Trump, the Republican front-runner for the 2016 White House race, on Thursday teased Jewish party donors in Washington.
“You’re not going to support me even though you know I’m the best thing that could ever happen to Israel,” Trump told the Republican Jewish Coalition. “You’re not going to support me because I don’t want your money.”
The quip, and Trump’s description of himself as “a negotiator like you folks”, were deemed “offensive stereotypes” by the Times of Israel website.
A U.S. affairs analyst for Israel’s Haaretz newspaper described the billionaire property developer’s comments as “blatant Jewish stereotyping”.
Israeli government spokesmen did not respond to Trump’s remarks. But two cabinet members from Netanyahu’s right-wing Likud party sounded unfazed on Friday.
“I think that at the end of the day Donald Trump is known as a candidate whose almost every statement is a provocative statement. So it might be said that the Jews got off cheap compared to his other statements,” Immigration Minister Zev Elkin told Israel Radio.
“I don’t think anyone should draw lessons from this or that statement,” Elkin said, adding Israel should stay out of U.S. politics while American Jews “weigh up the various candidates according to what they represent and make a decision”.
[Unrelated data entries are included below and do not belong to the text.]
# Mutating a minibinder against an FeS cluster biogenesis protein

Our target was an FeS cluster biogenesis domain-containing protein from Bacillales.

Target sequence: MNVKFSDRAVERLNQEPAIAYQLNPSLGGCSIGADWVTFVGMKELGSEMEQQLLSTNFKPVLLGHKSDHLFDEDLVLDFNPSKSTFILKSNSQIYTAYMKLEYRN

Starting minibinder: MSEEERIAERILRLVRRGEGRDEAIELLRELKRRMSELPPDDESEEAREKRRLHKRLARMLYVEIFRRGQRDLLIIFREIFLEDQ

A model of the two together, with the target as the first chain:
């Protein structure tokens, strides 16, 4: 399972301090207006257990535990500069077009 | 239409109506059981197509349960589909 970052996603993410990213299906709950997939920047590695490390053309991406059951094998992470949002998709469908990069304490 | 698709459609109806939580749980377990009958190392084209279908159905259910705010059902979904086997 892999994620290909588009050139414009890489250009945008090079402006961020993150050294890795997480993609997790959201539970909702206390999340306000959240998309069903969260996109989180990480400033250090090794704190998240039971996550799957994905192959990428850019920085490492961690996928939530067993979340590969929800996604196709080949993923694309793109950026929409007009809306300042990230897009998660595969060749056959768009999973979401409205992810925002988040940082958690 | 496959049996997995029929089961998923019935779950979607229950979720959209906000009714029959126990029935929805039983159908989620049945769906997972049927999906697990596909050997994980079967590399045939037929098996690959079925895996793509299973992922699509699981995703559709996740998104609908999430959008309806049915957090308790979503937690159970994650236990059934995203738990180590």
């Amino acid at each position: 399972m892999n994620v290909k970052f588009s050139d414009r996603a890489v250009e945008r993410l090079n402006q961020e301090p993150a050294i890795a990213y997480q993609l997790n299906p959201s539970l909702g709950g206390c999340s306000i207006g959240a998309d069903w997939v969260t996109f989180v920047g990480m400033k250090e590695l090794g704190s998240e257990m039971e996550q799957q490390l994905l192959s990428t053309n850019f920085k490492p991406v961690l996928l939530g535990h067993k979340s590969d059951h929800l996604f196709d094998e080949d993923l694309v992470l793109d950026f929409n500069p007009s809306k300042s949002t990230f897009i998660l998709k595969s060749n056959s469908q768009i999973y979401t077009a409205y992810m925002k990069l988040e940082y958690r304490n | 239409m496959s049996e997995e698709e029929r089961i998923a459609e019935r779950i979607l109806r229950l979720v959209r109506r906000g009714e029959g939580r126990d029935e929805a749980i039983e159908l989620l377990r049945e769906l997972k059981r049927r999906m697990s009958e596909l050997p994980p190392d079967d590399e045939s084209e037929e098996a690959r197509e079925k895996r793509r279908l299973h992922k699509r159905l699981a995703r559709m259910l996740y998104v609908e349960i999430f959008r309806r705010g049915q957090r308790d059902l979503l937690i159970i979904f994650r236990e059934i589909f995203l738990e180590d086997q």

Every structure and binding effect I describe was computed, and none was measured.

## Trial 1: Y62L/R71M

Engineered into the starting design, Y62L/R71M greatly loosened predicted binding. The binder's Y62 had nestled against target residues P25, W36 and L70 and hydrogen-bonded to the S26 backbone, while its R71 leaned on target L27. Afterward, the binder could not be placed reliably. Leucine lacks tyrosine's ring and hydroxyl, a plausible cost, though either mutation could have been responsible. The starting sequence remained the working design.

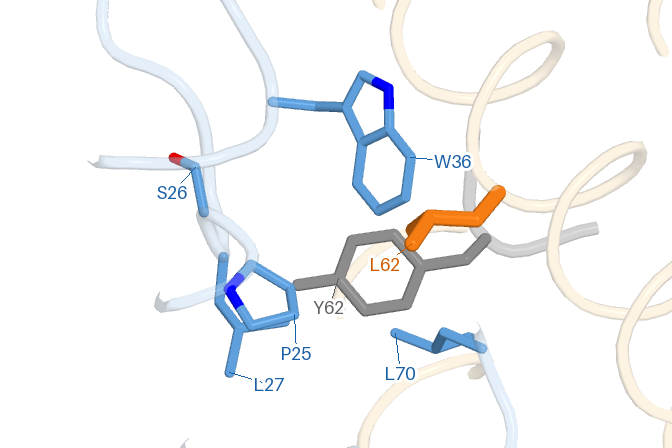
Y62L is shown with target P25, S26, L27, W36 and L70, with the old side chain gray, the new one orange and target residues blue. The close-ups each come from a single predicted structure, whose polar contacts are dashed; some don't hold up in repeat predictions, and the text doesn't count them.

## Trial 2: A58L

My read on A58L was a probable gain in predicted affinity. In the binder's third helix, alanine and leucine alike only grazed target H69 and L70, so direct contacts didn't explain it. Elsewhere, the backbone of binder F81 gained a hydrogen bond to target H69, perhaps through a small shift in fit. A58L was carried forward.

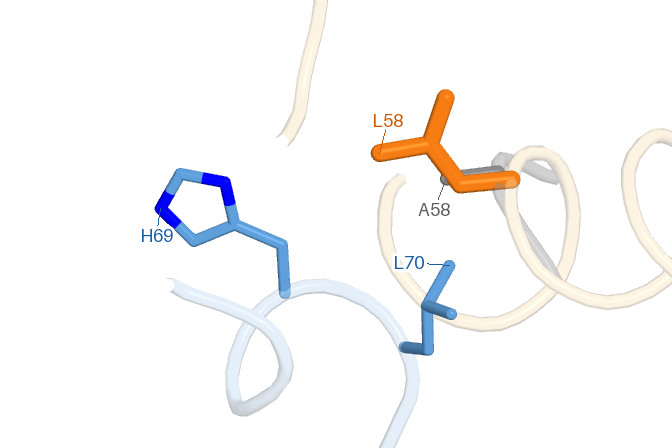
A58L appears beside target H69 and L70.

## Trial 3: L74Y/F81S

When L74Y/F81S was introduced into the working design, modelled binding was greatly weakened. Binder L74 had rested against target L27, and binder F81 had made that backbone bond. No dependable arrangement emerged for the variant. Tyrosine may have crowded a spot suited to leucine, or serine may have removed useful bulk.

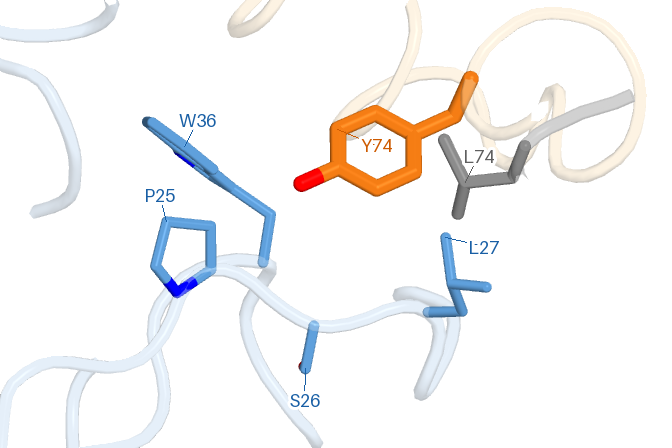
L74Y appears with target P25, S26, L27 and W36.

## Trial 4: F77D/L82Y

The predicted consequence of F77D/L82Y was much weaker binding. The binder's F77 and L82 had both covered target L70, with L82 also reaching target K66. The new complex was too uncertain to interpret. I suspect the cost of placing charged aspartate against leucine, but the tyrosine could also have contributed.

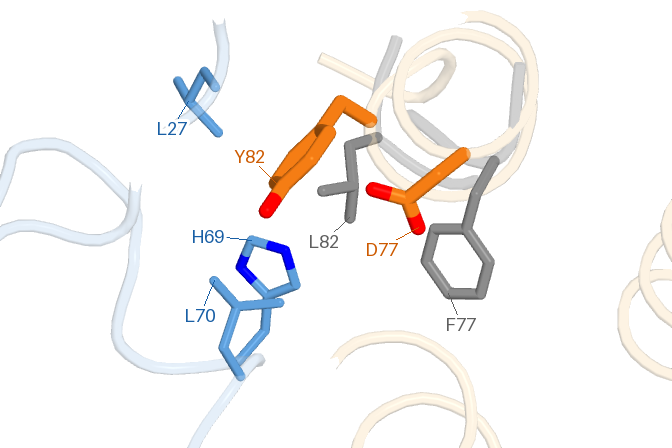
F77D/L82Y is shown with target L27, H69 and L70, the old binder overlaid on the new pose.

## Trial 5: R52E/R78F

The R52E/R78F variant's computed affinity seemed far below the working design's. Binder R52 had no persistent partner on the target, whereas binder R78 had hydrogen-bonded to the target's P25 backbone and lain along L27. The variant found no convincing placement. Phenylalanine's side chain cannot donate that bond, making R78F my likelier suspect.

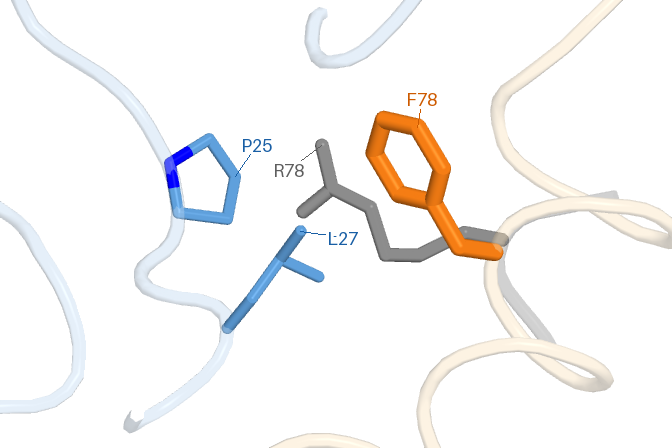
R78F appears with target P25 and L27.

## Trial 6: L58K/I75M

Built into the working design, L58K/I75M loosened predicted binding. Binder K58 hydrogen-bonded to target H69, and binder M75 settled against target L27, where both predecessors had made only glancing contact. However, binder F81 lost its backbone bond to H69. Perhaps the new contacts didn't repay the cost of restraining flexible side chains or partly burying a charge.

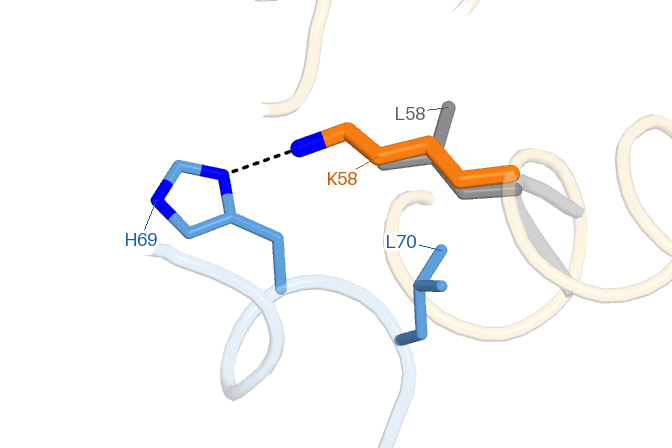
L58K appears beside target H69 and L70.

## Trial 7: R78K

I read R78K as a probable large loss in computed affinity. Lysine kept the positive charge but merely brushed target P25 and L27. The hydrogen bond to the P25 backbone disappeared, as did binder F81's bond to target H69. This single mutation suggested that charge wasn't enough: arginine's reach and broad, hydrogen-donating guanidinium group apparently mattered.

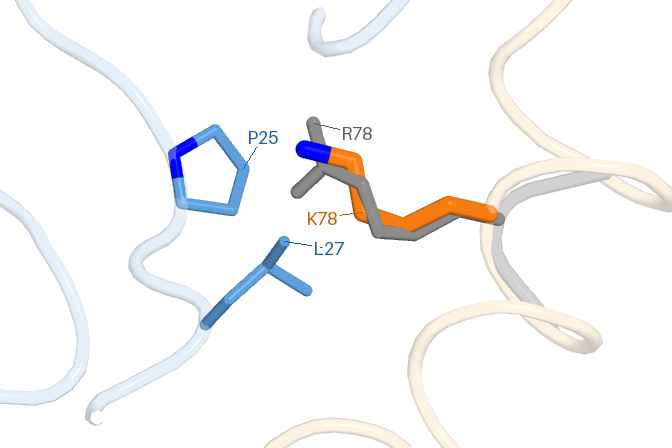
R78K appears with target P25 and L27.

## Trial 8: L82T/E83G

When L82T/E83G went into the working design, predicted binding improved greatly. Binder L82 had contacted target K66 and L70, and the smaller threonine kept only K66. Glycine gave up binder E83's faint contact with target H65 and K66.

That view was echoed by Israeli Tourism Minister Yariv Levin, who was interviewed separately about Trump’s remarks.
“If this is what he thinks, let him think so. I don’t think it is our business,” Levin told Tel Aviv radio station 102 FM.
“There can be disagreements both with (U.S. President Barack) Obama and with Trump and with others, and I can even promise that we will have a great deal of cooperation with whichever president is elected.”
In his speech, Trump played up his pro-Israel credentials and Jewish relatives. He drew occasional applause for condemning Obama and Democratic presidential hopeful Hillary Clinton.
But when he wavered in answering a question about whether he would consider Jerusalem the undivided capital of Israel, boos broke out in the crowd. Palestinians want East Jerusalem, captured by Israel in a 1967 war, for their future state.